Reduction processes, like oxidation events, are characterised by the gain of electrons as the end result. The reduction of any substance occurs when it gains an electron during a chemical reaction. In other words, the addition of hydrogen or a more electropositive element to a substance, or the removal of a more electronegative element or oxygen from a substance, is how the reduction reaction is described.

Redox reactions of metal ions

In the formation of hydrogen fluoride, an example of a redox reaction can be seen. A few examples of redox reactions that occur in everyday life are discussed, including photosynthesis, degradation, respiration, biological processes, corrosion/rusting, combustion, and batteries. Provided as fuel for the organism’s metabolic phase Chlorophyll increases the sensitivity of the photosynthesis reaction to light.

Types of Redox Reaction

The major types of redox reaction are:-

1. Disproportionation Reaction
2. Combustion Reaction
3. Displacement Reaction
4. Decomposition Reaction
5. Combination Reaction

Applications of Redox Reaction in the Real World

In addition, the production of various key compounds is based on the electrolysis of water, which is in turn based on the redox reactions of water. Many compounds, such as caustic soda, chlorine, and other similar substances, are created by redox reactions.

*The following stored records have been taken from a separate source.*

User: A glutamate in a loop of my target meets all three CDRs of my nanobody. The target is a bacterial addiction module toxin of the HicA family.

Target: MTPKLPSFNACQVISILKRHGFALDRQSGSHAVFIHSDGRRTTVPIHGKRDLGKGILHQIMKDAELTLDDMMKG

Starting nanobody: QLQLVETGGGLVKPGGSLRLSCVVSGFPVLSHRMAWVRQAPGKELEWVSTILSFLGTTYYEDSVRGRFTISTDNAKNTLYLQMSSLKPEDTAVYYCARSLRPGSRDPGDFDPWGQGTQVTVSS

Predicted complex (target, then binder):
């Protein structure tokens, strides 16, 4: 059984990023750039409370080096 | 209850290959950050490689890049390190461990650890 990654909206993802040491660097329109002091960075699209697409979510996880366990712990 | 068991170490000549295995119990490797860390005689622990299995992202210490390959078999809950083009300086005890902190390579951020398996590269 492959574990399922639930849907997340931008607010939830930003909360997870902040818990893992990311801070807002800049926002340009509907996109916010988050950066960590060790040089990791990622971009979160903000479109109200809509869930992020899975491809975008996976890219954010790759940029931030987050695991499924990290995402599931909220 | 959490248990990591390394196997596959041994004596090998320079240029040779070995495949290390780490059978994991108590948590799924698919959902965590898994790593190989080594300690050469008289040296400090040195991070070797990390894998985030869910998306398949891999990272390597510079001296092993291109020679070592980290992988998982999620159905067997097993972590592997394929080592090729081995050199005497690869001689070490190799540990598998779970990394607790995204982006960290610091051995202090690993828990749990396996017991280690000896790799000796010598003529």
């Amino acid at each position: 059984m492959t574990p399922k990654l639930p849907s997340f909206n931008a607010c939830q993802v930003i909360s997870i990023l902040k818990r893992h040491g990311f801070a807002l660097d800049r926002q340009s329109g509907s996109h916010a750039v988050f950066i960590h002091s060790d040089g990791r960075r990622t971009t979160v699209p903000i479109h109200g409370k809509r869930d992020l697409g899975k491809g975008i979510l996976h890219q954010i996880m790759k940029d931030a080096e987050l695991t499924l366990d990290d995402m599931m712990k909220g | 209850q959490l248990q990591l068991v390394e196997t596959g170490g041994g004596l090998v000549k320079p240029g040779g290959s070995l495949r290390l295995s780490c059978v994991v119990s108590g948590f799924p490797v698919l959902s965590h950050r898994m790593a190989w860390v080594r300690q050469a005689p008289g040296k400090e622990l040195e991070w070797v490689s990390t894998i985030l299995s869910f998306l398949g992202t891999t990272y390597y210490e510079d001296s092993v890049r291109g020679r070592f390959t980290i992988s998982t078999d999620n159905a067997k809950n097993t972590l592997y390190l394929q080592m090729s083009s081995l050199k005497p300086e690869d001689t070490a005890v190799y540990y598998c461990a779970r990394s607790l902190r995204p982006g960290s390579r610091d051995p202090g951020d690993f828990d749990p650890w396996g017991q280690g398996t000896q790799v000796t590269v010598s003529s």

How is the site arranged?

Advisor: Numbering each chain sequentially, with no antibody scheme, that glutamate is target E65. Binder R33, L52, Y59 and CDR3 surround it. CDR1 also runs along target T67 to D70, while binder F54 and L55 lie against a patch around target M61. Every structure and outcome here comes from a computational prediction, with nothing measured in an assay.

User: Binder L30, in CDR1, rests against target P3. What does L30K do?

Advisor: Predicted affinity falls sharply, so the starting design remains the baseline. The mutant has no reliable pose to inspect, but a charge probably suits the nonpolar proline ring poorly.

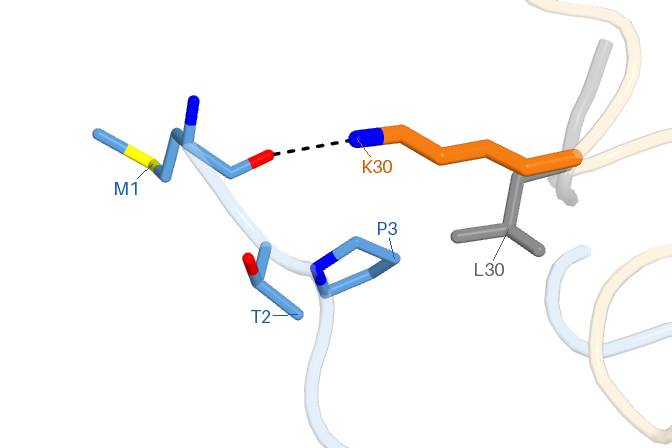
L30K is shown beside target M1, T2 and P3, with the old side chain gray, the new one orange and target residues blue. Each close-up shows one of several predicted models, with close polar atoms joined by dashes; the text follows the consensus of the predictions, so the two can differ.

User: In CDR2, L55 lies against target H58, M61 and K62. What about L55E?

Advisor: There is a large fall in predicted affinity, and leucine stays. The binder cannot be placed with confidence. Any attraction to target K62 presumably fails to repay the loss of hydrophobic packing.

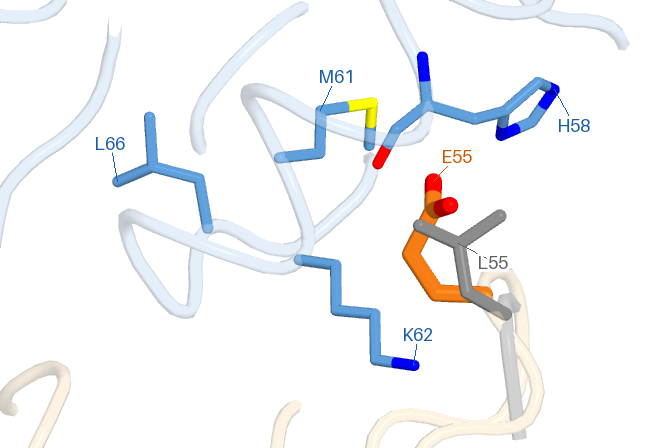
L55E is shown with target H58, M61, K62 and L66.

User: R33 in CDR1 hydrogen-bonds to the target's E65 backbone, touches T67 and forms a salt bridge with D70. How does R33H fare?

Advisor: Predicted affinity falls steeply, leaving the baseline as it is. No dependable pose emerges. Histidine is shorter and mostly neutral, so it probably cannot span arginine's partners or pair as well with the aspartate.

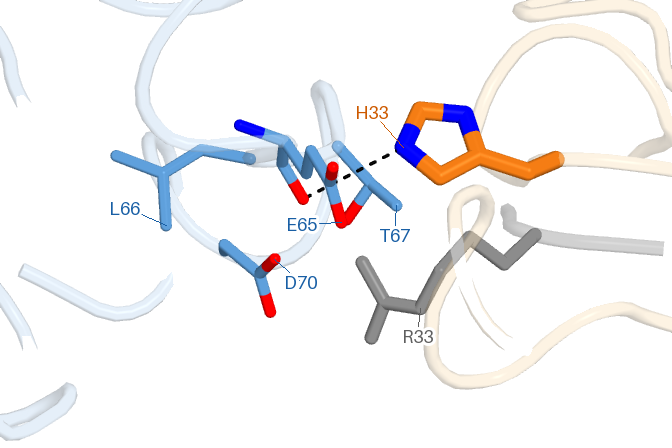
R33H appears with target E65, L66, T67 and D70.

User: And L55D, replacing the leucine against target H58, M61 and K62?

Oxidation-reduction reactions are also used in the sanitization of water and the bleaching of materials. It is possible to protect the surfaces of many metals from corrosion by connecting them to sacrificial anodes, which are subjected to corrosion instead of the metals being protected. The galvanization of steel is a common example of this process in use today.

It is necessary to use the oxidation process in the industrial manufacture of cleaning goods. The oxidation reaction of ammonia results in the production of nitric acid, which is a component of many fertilisers.

It is a procedure that employs redox reactions to coat an object with a thin layer of a particular substance. • The process of electroplating is utilised in the manufacture of gold-plated jewellery. Redox processes are used to extract several metals from their ores, and they are quite effective. In the presence of reducing agents, metal sulphides are melted, which is an example of this type of reaction.

Conclusion

The most important source of oxidation is oxygen, and as a result, redox processes, also known as oxidation-reduction reactions, are the primary cause of food spoilage.